Material for this task Start Marker

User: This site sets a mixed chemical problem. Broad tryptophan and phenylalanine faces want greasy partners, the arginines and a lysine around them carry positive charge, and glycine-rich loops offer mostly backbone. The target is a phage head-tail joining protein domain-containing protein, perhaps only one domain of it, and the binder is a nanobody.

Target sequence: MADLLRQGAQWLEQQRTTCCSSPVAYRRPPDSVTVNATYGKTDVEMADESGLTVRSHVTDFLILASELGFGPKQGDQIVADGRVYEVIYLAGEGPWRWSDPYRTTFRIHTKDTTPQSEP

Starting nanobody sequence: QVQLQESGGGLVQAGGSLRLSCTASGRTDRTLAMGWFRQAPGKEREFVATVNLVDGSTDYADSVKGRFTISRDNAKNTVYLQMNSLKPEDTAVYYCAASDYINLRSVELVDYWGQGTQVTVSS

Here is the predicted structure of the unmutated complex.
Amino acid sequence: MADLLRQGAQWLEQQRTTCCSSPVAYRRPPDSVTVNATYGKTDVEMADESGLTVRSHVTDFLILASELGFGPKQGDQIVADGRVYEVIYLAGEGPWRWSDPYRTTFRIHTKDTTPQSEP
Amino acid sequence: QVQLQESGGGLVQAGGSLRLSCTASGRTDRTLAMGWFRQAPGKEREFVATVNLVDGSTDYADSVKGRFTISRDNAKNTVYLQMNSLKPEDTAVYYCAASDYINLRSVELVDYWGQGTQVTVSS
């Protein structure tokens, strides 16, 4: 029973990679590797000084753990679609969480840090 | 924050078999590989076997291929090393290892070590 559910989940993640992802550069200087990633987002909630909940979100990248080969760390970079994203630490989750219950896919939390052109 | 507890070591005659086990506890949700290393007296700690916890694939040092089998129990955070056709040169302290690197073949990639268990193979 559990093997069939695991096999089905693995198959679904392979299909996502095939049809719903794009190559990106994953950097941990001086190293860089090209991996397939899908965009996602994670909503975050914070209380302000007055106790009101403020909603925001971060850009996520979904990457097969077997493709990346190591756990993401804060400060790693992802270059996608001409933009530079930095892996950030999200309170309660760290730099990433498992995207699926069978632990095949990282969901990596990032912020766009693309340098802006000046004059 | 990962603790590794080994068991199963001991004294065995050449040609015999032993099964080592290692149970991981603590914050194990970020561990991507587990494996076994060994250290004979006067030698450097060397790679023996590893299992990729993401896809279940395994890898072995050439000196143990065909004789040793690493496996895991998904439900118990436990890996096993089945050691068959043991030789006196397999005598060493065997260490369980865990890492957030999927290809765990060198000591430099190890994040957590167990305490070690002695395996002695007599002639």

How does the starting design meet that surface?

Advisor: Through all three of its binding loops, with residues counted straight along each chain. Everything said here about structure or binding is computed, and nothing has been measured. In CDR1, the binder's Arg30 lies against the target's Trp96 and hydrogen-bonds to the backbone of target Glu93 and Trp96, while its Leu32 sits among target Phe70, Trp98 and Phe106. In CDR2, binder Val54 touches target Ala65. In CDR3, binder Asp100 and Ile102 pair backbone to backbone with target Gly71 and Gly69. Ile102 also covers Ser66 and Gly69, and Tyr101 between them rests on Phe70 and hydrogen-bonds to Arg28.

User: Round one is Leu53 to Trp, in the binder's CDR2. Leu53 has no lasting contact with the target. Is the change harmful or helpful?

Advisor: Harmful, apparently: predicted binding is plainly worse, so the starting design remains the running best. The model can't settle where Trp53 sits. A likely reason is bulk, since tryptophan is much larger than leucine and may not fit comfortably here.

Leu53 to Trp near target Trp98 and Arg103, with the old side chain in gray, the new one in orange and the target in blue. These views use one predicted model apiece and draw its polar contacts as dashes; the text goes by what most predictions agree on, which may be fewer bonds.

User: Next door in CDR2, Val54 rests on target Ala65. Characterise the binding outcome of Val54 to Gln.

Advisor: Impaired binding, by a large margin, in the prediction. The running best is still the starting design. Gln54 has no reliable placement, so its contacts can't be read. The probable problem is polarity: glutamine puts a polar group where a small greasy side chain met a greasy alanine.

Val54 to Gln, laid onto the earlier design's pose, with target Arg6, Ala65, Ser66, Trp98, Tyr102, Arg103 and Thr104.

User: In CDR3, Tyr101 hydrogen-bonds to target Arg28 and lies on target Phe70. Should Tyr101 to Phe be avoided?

Material for this task End Marker
Material for this task Start Marker

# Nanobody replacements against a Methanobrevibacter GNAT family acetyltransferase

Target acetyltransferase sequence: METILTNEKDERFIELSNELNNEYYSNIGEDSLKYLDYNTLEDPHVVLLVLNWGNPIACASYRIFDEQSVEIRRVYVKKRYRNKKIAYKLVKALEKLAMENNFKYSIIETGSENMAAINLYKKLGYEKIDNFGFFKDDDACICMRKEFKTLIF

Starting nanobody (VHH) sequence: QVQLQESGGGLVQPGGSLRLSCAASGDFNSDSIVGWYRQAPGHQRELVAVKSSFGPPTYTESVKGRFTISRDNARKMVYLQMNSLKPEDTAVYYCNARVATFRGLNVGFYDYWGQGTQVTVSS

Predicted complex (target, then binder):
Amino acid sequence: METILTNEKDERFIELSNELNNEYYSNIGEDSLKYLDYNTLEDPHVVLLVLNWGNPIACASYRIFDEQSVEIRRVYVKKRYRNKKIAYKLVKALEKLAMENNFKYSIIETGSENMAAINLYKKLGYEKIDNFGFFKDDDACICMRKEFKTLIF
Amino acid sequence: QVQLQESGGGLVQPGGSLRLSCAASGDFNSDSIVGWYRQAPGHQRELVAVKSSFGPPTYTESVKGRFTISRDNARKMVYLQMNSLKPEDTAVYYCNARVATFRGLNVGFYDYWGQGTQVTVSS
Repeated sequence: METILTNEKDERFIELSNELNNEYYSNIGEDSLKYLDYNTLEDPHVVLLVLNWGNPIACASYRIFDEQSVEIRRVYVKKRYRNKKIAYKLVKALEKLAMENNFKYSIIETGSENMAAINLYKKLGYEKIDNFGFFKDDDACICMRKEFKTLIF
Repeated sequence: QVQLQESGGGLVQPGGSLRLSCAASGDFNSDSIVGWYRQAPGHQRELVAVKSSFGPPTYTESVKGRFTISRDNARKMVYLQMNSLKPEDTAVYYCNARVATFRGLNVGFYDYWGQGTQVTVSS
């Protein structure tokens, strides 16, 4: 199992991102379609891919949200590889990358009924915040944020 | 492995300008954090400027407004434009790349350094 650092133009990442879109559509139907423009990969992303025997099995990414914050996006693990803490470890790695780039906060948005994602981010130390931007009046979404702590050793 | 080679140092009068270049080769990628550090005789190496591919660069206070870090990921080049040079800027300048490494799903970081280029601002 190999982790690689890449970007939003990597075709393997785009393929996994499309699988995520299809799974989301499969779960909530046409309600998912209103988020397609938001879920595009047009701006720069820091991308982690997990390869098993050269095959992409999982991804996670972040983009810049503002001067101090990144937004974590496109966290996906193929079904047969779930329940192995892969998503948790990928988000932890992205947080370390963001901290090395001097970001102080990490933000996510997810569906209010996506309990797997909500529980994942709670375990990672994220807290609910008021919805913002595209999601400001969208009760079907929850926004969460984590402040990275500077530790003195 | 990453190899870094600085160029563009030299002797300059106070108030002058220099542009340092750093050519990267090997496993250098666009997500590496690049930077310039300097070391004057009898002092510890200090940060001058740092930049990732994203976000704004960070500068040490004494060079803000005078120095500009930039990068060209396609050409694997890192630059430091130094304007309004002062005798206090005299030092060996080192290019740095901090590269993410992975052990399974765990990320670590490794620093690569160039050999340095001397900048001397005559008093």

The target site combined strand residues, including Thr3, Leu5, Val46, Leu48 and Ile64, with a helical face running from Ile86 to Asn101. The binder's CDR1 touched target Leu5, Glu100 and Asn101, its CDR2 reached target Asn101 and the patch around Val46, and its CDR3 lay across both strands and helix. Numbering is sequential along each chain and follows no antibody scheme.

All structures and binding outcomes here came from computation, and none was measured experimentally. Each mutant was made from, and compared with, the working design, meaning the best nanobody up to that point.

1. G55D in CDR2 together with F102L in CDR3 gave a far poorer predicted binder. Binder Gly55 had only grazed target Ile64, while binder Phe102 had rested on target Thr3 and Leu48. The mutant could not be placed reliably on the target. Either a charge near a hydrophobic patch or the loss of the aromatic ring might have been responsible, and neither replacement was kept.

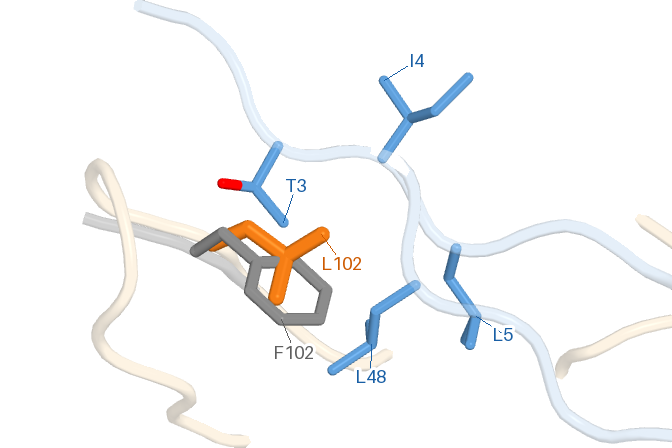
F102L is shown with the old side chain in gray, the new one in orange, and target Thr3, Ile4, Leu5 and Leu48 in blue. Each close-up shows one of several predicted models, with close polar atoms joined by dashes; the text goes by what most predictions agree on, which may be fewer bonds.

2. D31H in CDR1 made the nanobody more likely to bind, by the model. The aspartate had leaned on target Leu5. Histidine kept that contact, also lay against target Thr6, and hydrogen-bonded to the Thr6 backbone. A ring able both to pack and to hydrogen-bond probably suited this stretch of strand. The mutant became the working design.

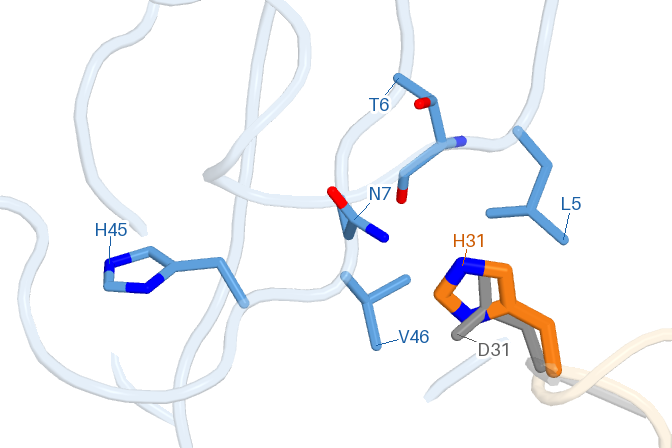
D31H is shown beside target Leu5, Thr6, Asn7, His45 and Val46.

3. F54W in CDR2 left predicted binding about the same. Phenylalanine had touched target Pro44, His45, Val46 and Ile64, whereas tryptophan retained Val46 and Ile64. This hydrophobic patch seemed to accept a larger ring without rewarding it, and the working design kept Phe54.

Material for this task End Marker
Material for this task Start Marker

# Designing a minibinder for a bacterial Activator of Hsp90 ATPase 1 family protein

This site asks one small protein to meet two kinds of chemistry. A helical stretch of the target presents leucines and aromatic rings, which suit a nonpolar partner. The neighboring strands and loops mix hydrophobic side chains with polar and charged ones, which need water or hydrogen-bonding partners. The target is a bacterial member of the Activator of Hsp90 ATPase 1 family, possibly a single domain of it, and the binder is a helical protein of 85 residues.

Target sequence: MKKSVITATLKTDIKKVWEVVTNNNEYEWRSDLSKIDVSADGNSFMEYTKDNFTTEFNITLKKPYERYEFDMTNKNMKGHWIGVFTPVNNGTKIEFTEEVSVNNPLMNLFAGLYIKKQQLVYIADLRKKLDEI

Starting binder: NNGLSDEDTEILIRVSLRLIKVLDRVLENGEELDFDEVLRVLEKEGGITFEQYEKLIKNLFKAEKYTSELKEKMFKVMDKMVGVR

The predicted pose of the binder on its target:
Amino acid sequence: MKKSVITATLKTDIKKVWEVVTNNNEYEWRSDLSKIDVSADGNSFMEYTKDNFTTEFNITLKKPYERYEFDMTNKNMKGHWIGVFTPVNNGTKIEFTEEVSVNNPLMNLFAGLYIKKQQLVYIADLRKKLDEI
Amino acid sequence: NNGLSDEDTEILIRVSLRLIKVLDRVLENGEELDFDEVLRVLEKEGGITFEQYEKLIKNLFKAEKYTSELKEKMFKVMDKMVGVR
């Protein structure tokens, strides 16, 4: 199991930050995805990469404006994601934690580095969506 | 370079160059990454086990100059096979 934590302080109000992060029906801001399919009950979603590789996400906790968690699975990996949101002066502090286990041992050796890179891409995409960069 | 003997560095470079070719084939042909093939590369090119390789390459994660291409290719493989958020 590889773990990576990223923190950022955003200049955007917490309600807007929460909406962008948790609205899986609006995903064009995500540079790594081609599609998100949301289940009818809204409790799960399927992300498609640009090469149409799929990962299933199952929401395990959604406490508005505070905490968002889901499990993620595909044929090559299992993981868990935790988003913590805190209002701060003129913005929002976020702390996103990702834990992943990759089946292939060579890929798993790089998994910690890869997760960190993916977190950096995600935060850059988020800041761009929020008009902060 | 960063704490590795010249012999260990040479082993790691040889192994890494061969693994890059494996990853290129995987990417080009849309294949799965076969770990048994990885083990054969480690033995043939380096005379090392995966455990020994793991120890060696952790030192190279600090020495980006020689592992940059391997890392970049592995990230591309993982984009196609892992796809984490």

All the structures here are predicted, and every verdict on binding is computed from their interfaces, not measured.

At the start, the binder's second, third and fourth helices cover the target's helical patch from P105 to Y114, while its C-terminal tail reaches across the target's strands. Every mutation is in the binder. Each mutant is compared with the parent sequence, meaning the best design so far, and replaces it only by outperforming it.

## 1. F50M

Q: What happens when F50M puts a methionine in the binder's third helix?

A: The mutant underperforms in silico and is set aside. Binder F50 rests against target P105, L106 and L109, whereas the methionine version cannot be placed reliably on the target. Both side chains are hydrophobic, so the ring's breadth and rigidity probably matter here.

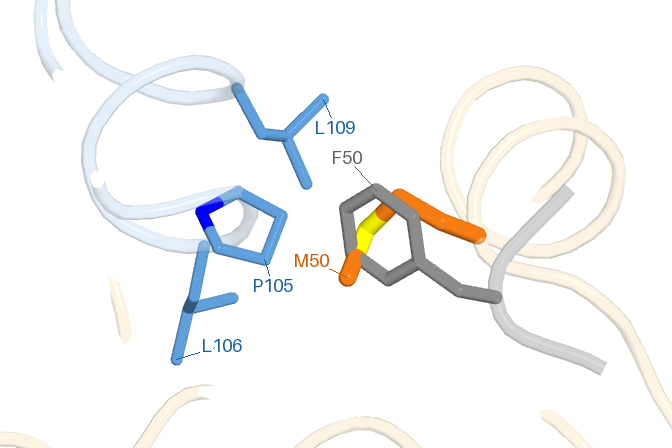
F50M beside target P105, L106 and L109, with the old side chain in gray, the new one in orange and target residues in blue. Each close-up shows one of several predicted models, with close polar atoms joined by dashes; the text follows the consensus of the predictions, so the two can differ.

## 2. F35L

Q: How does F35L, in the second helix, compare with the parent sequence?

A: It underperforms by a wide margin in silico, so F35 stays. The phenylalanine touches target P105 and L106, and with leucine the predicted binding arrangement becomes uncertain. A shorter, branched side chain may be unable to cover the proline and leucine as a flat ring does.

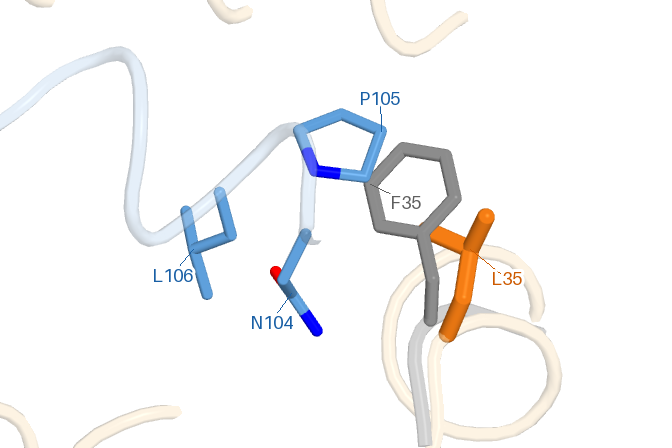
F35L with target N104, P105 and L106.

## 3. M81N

Material for this task End Marker

**Exercise**:
State how many lines in the entries above include the word "second"; reply with the number alone.

**Task result**:
2